Atitalaquia and Ciénega de Flores supply the 129 stores of The Home Depot Mexico. They do this with different products that vary depending on their location and that of their suppliers. Northern CeDis receives items from the border region, the United States, and Canada; while those manufactured in the region of the Valley of Mexico arrive in Hidalgo, in addition to what comes from Asia to the ports of Lázaro Cárdenas and Manzanillo.

Through these transits 90% of the merchandise of the points of sale, “the rest are local suppliers of construction materials that arrive directly at the stores,” says Del Ángel. The percentage, however, could change with the regional logistics nodes launched in 2020.

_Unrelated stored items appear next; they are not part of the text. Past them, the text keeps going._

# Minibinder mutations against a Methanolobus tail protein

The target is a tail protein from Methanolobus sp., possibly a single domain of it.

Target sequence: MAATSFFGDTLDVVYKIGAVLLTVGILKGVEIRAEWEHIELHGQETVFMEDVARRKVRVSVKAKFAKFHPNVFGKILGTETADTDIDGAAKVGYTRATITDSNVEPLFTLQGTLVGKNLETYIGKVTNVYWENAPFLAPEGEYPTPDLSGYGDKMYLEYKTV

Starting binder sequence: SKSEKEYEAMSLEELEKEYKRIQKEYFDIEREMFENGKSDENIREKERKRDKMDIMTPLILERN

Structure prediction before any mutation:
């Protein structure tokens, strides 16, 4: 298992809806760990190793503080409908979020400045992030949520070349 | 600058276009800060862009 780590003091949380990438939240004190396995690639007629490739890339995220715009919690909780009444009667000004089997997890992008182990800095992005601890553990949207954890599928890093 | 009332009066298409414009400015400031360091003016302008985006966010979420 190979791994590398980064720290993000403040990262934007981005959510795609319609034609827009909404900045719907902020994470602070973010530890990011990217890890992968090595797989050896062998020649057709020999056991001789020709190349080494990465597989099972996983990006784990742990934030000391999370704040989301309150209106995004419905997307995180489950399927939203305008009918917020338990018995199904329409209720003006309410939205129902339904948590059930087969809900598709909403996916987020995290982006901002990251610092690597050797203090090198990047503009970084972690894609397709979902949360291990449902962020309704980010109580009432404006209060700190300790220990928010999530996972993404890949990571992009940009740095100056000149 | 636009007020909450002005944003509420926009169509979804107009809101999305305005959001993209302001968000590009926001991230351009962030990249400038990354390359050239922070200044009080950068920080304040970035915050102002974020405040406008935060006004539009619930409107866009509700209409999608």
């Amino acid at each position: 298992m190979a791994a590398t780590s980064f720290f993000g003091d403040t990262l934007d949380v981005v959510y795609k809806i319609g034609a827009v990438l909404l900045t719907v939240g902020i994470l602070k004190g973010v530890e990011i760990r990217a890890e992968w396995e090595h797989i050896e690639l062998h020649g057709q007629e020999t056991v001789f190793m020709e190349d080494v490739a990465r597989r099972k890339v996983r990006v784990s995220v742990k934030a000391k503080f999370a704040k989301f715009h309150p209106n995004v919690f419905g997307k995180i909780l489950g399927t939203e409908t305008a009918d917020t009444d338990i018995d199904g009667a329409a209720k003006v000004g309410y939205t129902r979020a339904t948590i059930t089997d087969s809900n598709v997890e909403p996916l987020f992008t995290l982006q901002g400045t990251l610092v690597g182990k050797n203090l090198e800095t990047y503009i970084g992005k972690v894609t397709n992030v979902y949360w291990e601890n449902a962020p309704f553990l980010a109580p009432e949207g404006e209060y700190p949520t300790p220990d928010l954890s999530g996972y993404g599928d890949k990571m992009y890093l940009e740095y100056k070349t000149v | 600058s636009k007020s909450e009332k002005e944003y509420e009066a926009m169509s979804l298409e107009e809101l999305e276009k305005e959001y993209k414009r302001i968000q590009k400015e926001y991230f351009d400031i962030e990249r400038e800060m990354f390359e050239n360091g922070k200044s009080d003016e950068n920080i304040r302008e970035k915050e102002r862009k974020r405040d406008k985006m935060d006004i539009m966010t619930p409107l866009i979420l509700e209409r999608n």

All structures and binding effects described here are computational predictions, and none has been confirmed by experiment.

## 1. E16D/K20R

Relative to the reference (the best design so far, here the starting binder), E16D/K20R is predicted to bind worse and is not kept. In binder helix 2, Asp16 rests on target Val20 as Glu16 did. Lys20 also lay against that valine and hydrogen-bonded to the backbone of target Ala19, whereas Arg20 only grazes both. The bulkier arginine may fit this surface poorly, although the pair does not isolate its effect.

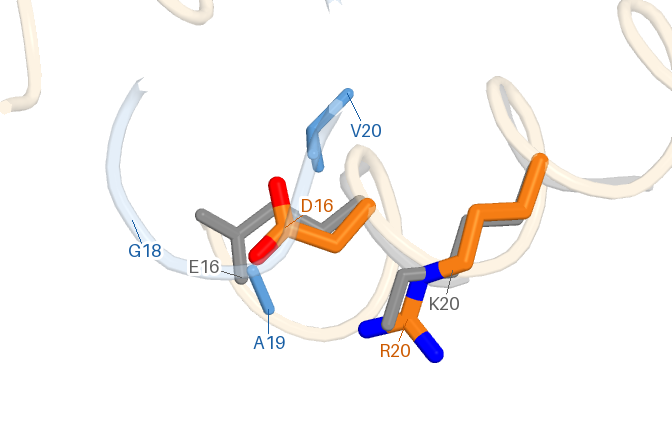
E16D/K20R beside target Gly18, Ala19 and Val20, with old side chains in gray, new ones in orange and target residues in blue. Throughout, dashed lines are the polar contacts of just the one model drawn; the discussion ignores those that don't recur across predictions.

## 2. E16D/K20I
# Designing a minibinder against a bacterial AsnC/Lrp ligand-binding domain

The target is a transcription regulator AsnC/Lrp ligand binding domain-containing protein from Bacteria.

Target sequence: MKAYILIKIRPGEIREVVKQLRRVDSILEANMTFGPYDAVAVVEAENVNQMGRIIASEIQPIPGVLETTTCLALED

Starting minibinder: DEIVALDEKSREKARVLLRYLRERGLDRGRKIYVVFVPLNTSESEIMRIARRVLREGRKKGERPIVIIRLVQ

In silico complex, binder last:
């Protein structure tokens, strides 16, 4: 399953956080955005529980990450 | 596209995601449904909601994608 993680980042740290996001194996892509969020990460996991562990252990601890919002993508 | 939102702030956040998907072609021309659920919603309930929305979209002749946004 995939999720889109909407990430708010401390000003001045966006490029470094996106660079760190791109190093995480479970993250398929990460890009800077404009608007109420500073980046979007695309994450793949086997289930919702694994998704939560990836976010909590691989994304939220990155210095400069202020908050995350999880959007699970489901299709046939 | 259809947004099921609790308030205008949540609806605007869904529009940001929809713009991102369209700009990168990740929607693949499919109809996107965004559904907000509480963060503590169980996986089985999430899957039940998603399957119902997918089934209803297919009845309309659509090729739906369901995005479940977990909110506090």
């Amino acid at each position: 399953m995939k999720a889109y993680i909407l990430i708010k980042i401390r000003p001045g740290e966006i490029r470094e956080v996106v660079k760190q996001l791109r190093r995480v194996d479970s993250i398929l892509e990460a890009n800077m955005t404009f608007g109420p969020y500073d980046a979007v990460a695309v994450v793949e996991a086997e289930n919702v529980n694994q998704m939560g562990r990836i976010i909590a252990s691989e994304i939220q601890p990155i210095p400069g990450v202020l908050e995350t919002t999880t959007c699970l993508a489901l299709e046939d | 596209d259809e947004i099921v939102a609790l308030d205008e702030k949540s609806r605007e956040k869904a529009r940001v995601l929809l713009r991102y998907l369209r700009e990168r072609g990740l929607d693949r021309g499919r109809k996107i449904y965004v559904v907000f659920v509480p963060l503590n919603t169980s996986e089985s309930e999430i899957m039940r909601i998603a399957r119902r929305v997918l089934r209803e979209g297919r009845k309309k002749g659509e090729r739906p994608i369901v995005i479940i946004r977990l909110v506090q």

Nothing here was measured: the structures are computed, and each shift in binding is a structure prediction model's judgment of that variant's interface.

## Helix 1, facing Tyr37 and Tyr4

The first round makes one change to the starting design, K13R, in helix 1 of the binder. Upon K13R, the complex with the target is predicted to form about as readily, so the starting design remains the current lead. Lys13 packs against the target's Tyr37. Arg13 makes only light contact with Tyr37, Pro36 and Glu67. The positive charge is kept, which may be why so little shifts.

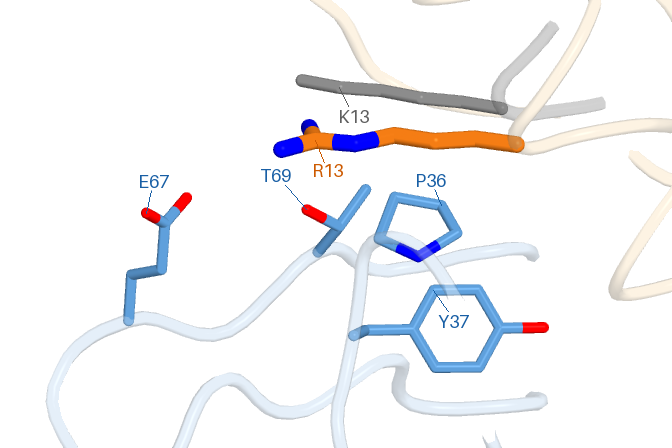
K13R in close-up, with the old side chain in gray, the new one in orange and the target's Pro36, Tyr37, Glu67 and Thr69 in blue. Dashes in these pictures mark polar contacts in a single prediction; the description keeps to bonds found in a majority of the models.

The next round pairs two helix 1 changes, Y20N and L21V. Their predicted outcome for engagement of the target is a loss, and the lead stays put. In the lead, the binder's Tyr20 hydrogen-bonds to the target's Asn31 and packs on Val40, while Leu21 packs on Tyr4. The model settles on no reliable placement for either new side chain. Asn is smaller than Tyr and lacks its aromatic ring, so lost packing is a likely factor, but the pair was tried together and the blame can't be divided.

It is a complementary distribution network that is in line with the ‘interconnected retail’ strategy. It was designed to take care of the storage and dispatch to stores and customers of an important part of the white line items that they will receive from the CeDis, and of heavy products, such as ceramic flooring and adhesives, which will be sent directly by the manufacturers. “The nodes are removing volume and weight from the center, which translates into more space in the trucks and, eventually, lower freight costs,” says Brito.

Until mid-May, The Home Depot Mexico had seven logistics nodes located in Culiacán, Guadalajara, Puebla, Puerto Morelos (Quintana Roo), Querétaro and Tijuana, in addition to Escobedo. The one in Nuevo León is the largest due to the number of stores under its responsibility: 18. Among them are those in Ciudad Victoria, Nuevo Laredo, Monclova, Saltillo or those in the metropolitan area of Monterrey, where it will also deliver orders that are made by e-commerce .

The company plans to close the year with two more, one of them in Tlalnepantla, State of Mexico, which in addition to being the largest (it will supply 30 stores) will have an area destined for deliveries, nationwide, of small packages purchased online . . “Some call it a dark store,” says Rodríguez. The other will be in an area to be defined, in Tabasco or in Coatzacoalcos, Veracruz.

These openings are part of the resources programmed this year and Rodríguez expects that, in 2023, the investment will be, “in the worst case”, at the same level. “With the number of stores that we are seeing and the capacity, I think it will go up. (…) The challenge that we now see is that the inflationary component begins to hit. There is a slowdown due to the level of inflation and because the priorities of consumer spending have changed.